DATASET RECORDS
=== Section Start ===

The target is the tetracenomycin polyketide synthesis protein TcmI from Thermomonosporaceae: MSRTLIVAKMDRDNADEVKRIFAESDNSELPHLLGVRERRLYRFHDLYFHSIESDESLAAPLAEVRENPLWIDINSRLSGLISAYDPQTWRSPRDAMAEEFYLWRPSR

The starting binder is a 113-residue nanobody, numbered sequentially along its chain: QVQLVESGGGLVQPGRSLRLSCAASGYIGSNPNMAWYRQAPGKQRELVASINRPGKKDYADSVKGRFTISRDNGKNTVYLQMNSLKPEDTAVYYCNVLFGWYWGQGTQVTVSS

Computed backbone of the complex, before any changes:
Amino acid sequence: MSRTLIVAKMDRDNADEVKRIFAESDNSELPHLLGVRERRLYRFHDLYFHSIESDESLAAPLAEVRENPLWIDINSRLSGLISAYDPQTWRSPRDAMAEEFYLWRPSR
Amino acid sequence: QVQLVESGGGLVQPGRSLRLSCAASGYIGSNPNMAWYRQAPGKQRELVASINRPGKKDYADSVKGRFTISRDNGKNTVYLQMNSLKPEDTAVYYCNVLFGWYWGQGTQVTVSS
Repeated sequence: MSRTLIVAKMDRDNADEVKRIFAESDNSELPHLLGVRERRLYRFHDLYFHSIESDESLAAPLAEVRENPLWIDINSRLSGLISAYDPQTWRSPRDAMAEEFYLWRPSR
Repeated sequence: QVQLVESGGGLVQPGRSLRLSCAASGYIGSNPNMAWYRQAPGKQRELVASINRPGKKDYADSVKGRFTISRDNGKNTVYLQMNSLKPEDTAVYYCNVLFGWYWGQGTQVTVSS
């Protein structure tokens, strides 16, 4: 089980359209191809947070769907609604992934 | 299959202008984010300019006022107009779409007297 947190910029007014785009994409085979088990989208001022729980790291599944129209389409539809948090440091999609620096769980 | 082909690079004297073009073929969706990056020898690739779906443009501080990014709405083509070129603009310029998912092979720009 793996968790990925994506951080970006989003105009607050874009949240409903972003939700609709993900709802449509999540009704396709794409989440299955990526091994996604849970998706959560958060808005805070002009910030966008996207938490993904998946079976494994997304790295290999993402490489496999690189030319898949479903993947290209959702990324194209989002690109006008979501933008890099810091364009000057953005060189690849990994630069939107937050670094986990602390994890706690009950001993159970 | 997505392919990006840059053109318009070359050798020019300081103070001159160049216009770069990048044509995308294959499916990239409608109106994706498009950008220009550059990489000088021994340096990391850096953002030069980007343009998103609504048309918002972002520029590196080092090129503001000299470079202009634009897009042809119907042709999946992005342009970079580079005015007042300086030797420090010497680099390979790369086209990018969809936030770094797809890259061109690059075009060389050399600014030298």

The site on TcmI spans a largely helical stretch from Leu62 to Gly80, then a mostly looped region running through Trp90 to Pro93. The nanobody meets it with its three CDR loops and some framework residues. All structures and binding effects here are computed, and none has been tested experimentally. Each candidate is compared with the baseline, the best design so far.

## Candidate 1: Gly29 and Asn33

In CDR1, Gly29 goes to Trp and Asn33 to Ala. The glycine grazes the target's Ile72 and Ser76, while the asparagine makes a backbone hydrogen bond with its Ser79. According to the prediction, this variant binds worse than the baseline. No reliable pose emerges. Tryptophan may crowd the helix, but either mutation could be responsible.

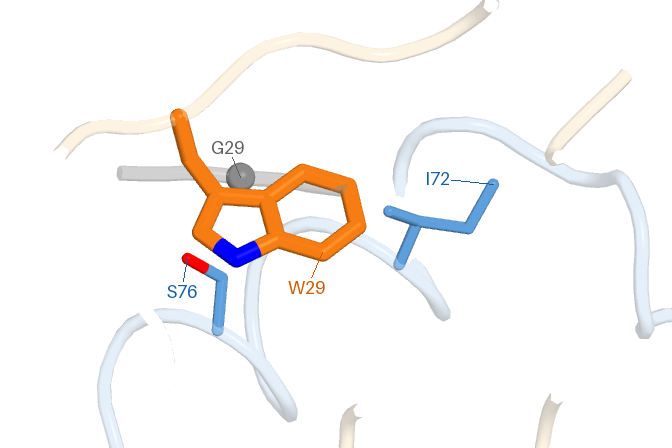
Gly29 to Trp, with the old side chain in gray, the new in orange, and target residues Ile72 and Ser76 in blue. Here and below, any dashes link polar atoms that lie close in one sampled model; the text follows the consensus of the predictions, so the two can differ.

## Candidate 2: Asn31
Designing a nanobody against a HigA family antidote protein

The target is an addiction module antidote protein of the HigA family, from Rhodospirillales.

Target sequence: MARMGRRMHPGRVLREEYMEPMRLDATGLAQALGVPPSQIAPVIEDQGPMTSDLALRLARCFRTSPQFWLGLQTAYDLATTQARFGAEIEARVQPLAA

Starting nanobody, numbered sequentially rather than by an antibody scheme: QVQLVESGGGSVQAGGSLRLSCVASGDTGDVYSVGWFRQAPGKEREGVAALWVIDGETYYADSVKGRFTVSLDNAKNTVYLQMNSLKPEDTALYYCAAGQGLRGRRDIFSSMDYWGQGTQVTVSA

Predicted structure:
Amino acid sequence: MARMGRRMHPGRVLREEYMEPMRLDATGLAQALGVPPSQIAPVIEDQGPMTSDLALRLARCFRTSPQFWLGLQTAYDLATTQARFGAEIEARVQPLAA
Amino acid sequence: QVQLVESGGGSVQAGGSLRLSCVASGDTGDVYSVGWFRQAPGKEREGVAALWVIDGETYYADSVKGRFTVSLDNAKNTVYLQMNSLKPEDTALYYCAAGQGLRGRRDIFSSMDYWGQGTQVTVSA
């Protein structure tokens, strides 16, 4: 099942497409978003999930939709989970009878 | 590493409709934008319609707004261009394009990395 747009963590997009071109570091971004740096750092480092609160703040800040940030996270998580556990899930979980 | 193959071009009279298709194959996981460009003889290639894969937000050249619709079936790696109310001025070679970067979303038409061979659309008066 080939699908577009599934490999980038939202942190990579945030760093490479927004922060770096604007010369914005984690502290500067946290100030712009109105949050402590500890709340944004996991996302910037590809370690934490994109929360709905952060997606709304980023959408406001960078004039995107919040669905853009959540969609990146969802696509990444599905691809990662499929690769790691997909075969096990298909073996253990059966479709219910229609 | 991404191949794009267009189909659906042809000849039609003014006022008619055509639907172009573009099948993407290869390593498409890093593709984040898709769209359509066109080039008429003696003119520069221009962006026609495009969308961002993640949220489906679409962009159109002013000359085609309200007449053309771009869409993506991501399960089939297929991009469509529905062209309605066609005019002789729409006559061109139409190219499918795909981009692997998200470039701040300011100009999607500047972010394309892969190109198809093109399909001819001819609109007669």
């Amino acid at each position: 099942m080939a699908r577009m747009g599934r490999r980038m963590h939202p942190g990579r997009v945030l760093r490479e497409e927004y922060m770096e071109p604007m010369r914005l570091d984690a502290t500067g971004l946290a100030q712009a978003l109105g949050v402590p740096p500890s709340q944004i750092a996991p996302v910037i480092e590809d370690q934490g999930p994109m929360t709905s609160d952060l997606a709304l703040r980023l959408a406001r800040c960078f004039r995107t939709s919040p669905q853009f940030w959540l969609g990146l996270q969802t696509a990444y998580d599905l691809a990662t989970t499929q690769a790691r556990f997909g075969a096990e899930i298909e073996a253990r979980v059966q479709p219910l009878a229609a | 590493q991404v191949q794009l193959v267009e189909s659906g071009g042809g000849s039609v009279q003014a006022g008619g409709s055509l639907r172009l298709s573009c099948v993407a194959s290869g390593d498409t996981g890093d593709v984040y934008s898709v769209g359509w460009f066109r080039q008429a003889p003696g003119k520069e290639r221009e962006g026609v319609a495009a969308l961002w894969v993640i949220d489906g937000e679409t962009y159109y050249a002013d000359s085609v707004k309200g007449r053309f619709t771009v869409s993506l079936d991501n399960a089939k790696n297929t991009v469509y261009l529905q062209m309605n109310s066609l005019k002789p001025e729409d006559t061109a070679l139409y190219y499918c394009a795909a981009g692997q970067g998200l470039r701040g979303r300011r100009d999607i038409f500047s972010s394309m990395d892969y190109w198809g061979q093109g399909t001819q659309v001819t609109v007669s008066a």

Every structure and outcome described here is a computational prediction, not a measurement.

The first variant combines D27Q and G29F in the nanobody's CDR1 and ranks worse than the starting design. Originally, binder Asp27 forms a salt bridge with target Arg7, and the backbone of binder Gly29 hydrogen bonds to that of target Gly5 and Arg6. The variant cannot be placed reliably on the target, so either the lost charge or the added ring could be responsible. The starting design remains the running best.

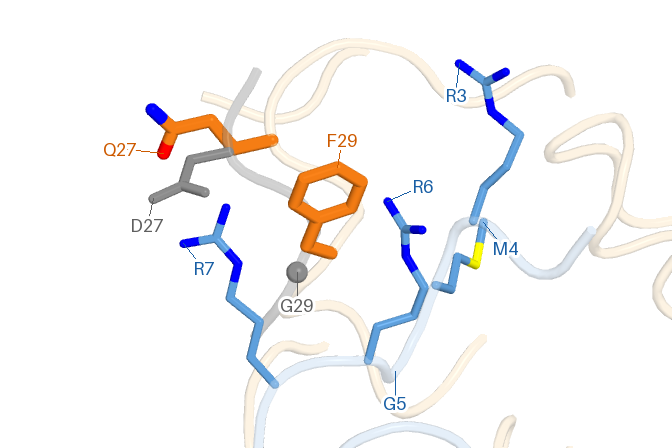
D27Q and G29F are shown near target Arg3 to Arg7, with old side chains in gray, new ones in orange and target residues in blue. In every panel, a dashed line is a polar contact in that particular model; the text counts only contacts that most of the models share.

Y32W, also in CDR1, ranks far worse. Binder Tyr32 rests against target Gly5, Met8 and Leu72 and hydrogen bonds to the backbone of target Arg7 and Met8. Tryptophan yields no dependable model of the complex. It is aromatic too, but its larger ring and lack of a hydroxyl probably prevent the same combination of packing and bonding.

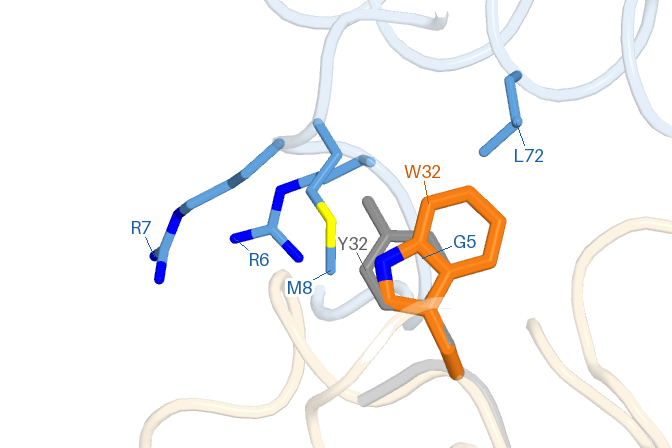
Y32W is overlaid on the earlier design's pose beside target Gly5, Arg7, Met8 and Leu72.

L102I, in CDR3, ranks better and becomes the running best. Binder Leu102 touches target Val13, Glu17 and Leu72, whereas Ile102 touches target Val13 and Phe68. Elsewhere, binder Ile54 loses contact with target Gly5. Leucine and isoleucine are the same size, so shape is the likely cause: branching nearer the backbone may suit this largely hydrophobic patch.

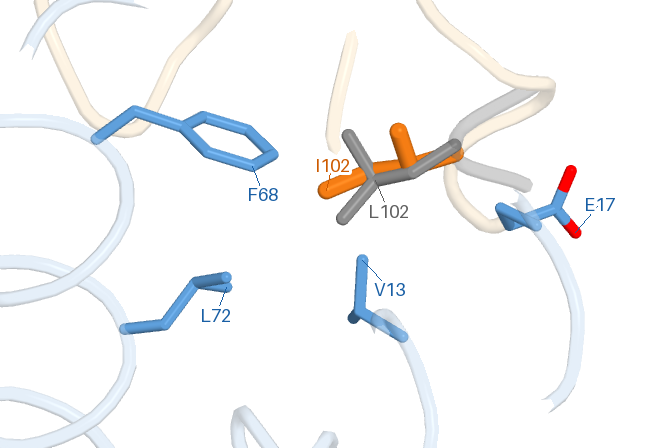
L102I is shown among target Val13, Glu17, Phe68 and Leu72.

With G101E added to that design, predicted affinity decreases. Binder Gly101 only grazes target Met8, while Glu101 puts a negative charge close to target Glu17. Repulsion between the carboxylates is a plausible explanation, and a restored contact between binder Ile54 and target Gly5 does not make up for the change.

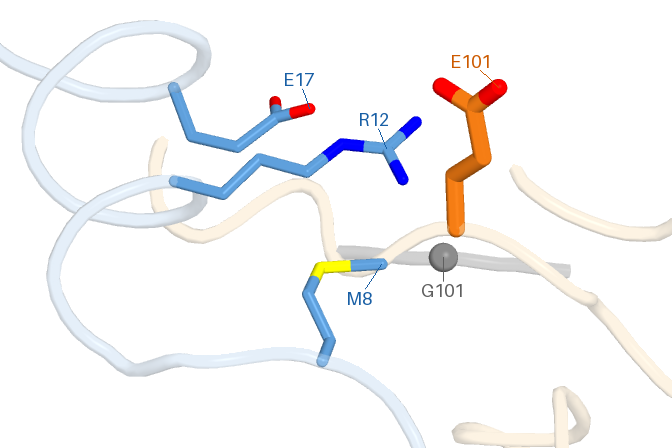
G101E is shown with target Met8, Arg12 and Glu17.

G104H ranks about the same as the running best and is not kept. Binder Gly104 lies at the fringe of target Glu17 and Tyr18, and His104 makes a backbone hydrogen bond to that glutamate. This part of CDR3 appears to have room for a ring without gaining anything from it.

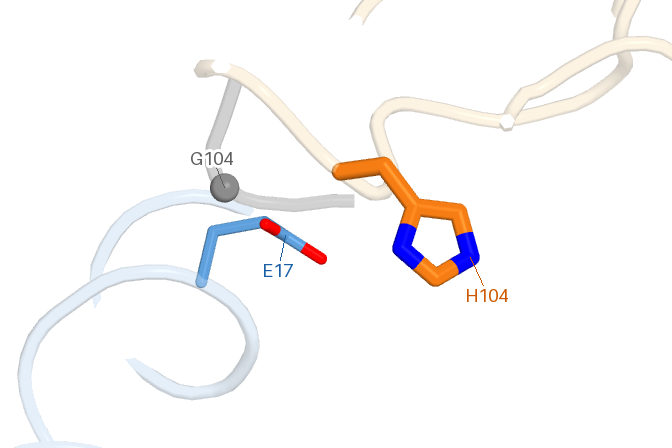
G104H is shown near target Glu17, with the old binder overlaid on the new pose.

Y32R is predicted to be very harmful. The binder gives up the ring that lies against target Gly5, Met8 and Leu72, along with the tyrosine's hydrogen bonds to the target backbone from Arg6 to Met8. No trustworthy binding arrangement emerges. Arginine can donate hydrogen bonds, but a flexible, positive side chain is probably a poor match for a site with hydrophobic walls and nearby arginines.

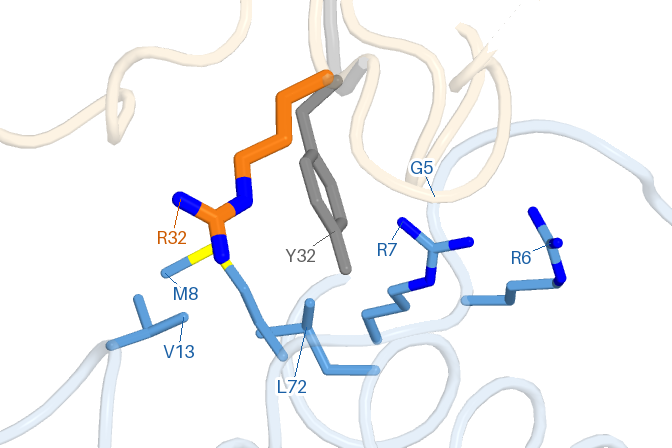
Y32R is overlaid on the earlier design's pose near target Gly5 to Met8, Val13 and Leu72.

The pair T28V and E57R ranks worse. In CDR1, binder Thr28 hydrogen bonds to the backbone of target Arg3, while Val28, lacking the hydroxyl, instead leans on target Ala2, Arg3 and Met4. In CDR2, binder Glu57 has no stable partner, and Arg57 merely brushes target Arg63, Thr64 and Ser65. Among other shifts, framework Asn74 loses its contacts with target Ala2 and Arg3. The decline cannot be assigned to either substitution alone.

=== Section End ===

DESCRIPTION OF THE TASK
Every line with the word "charge" in it should be copied from the listing above.

RESULT OF THE EXERCISE
The first variant combines D27Q and G29F in the nanobody's CDR1 and ranks worse than the starting design. Originally, binder Asp27 forms a salt bridge with target Arg7, and the backbone of binder Gly29 hydrogen bonds to that of target Gly5 and Arg6. The variant cannot be placed reliably on the target, so either the lost charge or the added ring could be responsible. The starting design remains the running best.
With G101E added to that design, predicted affinity decreases. Binder Gly101 only grazes target Met8, while Glu101 puts a negative charge close to target Glu17. Repulsion between the carboxylates is a plausible explanation, and a restored contact between binder Ile54 and target Gly5 does not make up for the change.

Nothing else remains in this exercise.